## Task item:
For each line below that contains the string "Trial", copy that line.

[Saved data entries]

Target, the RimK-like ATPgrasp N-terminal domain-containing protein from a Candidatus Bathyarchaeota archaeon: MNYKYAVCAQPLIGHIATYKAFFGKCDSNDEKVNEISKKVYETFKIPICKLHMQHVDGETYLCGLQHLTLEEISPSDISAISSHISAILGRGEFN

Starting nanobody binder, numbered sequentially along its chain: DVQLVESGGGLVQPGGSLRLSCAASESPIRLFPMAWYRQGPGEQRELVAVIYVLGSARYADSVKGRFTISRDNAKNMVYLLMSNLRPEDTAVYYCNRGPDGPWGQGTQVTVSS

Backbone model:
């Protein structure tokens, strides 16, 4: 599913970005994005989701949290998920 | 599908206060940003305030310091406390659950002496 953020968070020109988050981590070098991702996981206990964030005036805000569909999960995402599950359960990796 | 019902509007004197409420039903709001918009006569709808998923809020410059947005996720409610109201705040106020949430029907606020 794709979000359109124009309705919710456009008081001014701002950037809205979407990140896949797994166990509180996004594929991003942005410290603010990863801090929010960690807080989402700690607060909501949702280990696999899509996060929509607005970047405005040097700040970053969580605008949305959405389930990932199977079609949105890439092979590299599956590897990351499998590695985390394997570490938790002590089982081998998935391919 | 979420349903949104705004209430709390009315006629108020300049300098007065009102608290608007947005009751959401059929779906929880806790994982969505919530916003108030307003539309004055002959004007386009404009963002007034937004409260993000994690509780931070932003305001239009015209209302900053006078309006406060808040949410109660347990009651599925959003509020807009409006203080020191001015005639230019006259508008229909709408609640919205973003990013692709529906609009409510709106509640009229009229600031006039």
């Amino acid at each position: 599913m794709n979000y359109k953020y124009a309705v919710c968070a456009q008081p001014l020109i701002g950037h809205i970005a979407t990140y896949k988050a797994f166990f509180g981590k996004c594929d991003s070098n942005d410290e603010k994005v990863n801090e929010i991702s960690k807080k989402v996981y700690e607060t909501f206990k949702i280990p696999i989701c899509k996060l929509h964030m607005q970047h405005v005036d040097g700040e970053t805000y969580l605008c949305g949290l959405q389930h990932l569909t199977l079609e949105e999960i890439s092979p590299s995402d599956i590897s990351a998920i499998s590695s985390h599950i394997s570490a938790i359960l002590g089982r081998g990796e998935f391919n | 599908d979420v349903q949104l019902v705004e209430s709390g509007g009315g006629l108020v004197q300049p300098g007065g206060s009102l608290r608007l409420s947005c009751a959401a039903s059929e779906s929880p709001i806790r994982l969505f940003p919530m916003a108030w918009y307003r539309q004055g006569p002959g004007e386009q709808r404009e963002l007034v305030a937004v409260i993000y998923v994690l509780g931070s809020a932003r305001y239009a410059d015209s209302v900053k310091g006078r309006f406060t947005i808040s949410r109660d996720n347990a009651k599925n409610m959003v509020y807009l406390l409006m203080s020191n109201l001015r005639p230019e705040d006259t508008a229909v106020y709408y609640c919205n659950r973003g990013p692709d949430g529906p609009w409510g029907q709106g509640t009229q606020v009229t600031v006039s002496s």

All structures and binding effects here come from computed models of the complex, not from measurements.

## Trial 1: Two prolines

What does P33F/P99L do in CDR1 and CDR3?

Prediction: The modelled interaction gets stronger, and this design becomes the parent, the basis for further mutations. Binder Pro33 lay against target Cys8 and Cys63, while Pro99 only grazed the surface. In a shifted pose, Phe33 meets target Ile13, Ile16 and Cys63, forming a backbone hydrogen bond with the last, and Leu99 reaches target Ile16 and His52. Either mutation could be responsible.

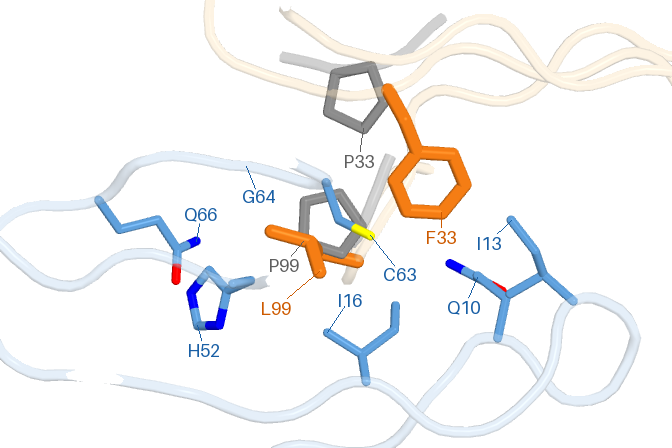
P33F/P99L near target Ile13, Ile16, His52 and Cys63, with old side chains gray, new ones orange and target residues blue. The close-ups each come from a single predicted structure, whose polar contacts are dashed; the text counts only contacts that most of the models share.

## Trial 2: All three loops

## Response for this exercise:
## Trial 1: Two prolines
## Trial 2: All three loops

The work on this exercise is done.